Top of EXTRACTED DATA

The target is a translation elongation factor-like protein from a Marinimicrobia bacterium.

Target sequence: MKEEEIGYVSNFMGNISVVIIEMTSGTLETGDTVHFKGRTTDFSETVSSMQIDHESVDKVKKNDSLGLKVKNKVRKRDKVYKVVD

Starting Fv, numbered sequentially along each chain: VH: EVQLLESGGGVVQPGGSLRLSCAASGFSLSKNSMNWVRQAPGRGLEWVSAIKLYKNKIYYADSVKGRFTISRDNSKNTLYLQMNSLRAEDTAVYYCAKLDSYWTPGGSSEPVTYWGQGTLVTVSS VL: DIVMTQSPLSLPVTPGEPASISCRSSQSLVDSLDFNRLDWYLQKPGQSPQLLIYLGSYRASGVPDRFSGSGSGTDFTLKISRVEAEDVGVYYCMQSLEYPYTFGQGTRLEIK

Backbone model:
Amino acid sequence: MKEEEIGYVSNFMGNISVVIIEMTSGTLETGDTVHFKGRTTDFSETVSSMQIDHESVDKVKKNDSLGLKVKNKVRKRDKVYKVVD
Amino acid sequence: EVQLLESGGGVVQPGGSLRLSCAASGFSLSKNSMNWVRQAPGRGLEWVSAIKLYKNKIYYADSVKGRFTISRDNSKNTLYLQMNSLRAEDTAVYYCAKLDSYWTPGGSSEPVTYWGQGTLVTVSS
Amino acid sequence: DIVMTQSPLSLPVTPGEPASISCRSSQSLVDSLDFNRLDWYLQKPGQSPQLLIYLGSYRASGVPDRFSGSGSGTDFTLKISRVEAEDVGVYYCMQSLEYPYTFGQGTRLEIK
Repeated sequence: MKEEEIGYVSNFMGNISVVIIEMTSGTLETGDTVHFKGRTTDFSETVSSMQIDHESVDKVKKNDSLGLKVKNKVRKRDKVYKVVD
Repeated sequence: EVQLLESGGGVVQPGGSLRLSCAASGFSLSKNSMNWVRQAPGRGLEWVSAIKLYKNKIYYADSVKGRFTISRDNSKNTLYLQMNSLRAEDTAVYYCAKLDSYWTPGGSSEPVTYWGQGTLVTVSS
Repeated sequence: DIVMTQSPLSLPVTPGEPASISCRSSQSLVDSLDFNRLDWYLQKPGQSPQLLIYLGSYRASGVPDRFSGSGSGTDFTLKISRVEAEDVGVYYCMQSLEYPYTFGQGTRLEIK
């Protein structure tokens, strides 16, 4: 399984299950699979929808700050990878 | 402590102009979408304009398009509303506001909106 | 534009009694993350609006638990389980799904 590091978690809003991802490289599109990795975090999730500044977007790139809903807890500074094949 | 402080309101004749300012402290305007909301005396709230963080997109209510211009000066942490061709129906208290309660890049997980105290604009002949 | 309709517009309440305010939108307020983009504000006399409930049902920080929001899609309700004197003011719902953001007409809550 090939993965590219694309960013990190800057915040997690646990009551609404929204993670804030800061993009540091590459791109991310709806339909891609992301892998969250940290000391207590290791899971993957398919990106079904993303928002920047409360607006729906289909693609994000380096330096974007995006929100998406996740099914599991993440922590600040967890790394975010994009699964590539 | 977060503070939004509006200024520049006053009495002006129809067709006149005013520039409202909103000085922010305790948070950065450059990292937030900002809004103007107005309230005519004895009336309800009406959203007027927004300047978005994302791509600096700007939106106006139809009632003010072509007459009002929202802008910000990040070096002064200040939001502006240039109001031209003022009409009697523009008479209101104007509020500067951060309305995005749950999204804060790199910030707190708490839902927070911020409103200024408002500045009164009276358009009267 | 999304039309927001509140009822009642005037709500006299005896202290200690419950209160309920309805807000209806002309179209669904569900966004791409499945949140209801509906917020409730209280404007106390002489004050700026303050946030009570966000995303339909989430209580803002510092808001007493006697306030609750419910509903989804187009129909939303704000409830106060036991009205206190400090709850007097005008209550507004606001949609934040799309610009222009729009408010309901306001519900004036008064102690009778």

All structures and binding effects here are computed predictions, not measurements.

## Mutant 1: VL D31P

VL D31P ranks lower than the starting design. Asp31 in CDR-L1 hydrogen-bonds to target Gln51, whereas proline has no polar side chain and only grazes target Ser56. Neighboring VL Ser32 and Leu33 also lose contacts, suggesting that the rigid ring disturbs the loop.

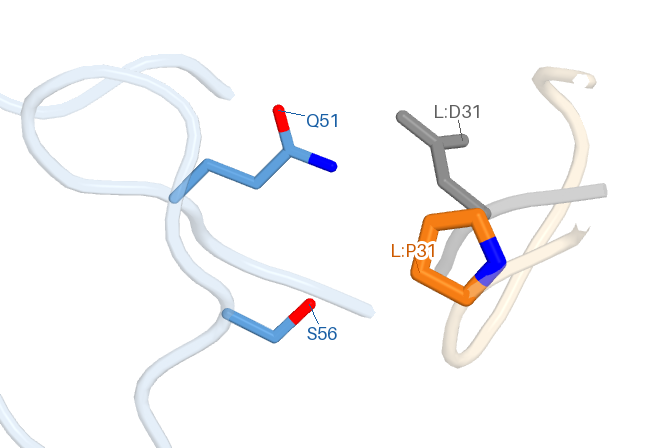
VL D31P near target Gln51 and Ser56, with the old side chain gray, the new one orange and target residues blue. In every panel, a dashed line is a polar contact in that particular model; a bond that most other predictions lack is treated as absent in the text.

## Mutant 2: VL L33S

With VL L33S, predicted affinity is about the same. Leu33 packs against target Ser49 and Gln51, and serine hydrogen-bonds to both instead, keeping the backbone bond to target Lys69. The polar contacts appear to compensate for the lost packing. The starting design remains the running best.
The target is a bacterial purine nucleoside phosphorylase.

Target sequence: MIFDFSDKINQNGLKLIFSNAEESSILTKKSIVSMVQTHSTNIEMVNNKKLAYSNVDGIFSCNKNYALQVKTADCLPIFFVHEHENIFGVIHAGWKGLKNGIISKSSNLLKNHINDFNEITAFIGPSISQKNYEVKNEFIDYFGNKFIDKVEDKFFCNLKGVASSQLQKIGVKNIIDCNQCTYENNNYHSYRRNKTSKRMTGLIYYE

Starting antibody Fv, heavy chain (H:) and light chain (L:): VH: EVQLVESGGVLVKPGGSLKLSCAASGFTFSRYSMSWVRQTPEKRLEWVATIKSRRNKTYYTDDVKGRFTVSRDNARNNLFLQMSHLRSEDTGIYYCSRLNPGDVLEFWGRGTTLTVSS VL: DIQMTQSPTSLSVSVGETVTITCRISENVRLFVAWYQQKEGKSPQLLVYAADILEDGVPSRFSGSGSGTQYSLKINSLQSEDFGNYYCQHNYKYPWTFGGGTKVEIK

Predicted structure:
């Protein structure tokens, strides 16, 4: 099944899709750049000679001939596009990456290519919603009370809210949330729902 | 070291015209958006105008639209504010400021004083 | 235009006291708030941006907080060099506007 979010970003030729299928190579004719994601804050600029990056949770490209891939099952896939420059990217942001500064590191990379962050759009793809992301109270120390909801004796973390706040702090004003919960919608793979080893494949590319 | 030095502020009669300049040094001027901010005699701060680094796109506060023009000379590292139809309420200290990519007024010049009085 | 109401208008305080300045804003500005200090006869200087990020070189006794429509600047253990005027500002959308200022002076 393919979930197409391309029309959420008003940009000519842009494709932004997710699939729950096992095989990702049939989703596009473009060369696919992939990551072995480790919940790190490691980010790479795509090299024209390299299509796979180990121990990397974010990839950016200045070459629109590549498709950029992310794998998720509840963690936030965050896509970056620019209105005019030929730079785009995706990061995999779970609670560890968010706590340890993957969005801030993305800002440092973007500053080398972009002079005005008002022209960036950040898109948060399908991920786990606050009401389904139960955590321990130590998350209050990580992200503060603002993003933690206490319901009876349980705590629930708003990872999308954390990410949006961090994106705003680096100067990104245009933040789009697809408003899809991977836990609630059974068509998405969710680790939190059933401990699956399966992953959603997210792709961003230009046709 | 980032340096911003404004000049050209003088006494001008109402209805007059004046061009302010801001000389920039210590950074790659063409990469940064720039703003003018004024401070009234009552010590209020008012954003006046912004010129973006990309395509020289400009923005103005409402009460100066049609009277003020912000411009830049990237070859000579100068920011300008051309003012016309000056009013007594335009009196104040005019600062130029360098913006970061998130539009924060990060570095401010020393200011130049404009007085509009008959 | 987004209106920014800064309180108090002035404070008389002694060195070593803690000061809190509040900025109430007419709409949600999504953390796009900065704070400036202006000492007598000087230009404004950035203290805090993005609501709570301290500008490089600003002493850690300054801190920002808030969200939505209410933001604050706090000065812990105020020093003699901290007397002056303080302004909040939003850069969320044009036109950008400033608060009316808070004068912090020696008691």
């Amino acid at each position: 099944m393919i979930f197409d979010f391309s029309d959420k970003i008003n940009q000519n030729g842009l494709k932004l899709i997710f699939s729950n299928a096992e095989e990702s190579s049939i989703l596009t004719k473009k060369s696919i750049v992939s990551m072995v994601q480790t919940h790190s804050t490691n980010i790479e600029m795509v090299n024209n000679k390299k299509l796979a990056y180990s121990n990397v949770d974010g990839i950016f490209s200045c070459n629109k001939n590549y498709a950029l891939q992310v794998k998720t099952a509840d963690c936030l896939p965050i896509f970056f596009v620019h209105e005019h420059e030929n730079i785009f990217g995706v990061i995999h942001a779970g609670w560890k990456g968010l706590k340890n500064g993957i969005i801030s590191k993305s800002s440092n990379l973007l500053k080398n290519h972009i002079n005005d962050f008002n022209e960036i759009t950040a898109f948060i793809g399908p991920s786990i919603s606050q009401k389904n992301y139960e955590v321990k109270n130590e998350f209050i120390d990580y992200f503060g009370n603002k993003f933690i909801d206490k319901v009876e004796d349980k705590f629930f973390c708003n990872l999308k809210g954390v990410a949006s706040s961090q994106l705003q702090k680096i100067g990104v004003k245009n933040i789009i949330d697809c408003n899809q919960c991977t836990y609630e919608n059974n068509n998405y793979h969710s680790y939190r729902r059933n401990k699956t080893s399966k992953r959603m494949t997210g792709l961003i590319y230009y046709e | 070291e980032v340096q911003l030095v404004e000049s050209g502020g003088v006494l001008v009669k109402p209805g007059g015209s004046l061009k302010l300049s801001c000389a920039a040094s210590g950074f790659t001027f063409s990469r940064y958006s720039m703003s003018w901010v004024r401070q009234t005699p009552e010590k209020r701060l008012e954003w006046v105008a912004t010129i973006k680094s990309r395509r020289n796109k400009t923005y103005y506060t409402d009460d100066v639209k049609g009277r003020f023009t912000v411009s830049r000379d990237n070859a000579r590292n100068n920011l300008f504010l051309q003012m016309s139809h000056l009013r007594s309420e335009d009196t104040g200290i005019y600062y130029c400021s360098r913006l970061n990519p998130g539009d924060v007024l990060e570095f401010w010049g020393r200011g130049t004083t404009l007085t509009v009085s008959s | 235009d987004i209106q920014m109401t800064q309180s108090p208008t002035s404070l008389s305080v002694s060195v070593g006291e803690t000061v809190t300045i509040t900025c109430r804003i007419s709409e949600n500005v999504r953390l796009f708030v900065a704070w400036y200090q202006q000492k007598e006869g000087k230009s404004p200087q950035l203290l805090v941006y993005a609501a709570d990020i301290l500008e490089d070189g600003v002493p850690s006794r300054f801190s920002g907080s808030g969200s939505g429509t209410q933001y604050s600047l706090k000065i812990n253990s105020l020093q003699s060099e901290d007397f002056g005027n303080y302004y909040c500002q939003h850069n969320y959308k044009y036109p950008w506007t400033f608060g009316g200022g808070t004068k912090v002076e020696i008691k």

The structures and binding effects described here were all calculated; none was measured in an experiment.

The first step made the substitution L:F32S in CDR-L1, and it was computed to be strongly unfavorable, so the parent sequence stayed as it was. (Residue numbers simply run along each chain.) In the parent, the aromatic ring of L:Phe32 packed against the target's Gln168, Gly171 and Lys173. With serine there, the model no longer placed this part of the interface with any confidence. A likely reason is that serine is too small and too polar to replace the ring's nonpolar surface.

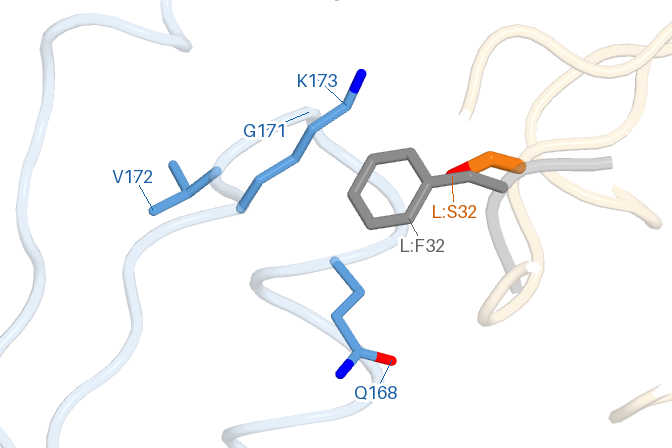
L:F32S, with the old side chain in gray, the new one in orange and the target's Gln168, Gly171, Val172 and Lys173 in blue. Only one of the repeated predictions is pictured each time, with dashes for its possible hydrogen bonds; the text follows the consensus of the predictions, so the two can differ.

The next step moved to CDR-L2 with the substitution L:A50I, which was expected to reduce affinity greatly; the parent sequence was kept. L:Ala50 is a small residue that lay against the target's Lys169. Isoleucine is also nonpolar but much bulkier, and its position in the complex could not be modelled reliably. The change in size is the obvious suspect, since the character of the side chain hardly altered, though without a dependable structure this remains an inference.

Bottom of EXTRACTED DATA

◆ TASK BRIEF:
Show every line in the entries above that contains the string "effects".

◆ OUTPUT BELOW:
All structures and binding effects here are computed predictions, not measurements.
The structures and binding effects described here were all calculated; none was measured in an experiment.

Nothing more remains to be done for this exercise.